The Tragedy Of Caesar's Revenge

PRINTED FOR THE MALONE SOCIETY BY HORACE HART M.A., AT THE OXFORD UNIVERSITY PRESS
THE MALONE SOCIETY REPRINTS 1911
This reprint of Caesar’s Revenge has been prepared by F. S. Boas with the assistance of the General Editor.
W. W. Greg.
Oct. 1911.
Plays on the subject of Caius Julius are so numerous that some difficulty arises in properly distinguishing the titles. In the case of the piece here reprinted the first title, which is also the head title, suggests a play of Chapman’s, while the running title is the traditional property of William Shakespeare. It seems, therefore, best that it should become known by the name which appears second on the title-page.
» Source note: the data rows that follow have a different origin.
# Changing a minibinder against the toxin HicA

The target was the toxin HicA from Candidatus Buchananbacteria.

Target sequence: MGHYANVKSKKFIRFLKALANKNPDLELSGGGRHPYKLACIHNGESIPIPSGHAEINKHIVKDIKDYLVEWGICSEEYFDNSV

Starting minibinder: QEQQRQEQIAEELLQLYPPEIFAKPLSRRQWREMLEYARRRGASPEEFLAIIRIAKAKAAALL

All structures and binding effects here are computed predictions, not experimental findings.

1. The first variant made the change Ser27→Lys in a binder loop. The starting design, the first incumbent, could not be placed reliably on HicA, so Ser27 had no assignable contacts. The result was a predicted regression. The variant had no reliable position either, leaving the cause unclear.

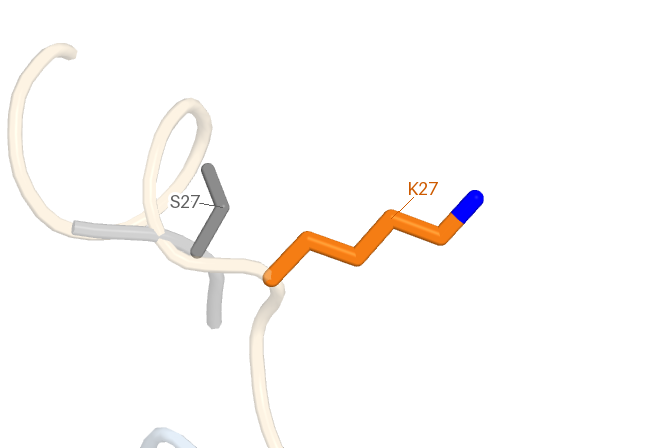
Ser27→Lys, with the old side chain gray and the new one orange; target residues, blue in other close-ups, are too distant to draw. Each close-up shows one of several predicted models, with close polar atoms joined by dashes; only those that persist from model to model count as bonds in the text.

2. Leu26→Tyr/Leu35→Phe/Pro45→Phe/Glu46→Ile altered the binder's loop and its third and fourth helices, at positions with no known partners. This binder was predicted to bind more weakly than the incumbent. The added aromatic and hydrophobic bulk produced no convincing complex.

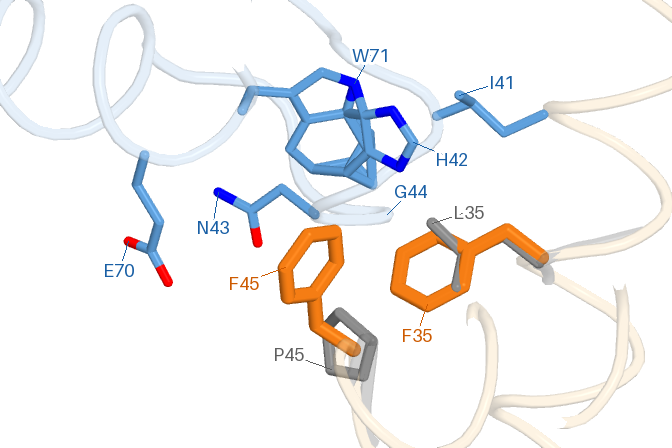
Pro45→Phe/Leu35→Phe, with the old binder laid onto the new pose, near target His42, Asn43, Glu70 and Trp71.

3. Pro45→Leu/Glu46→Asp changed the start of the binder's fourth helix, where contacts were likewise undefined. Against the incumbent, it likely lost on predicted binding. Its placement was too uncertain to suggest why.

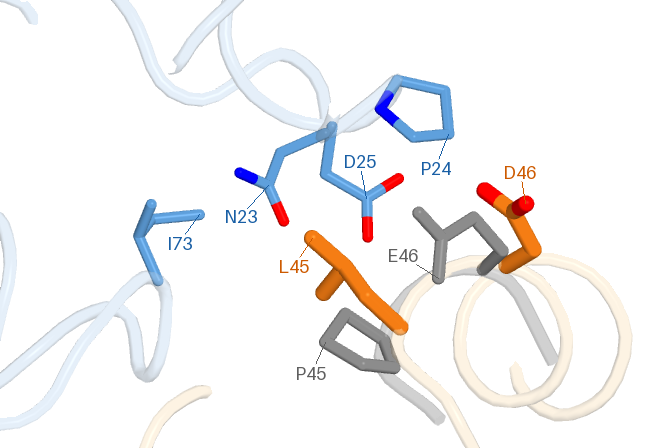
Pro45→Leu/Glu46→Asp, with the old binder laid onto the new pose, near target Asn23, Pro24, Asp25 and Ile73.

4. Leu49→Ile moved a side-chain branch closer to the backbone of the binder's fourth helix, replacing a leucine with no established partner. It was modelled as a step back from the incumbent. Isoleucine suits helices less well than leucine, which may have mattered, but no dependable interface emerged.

And, indeed, there is reason to suppose that it was this title that the piece originally bore, for the entry in the Registers of the Stationers’ Company runs as follows:
John Wright and Nathanael ffossbrook Entred for their Copies vnder the handes of Master Doctor Couell and the wardens A booke called Iulius Caesars reuenge. vj d
No record of performance survives to corroborate the information supplied by the second title-page, but from internal evidence it may be supposed to have taken place some years before publication, the style of the play being modelled on those popular in the last decade of the sixteenth century, especially Tamburlaine and the Spanish Tragedie . The complete absence of comic relief, and the exceptional number of recondite classical allusions, are in favour of the academic origin of the play, and this is perhaps further evidenced by the fact that the source, upon which the anonymous author drew, appears to have been, not Plutarch, but Appian’s Bellum Civile . Appian alone (book II, chapters 113 and 117) names Bucolianus among Caesar’s murderers, though Cicero mentions him twice in his letters to Atticus as Bucilianus. There is also one local reference to connect the play with Oxford, in the lines put into Caesar’s mouth.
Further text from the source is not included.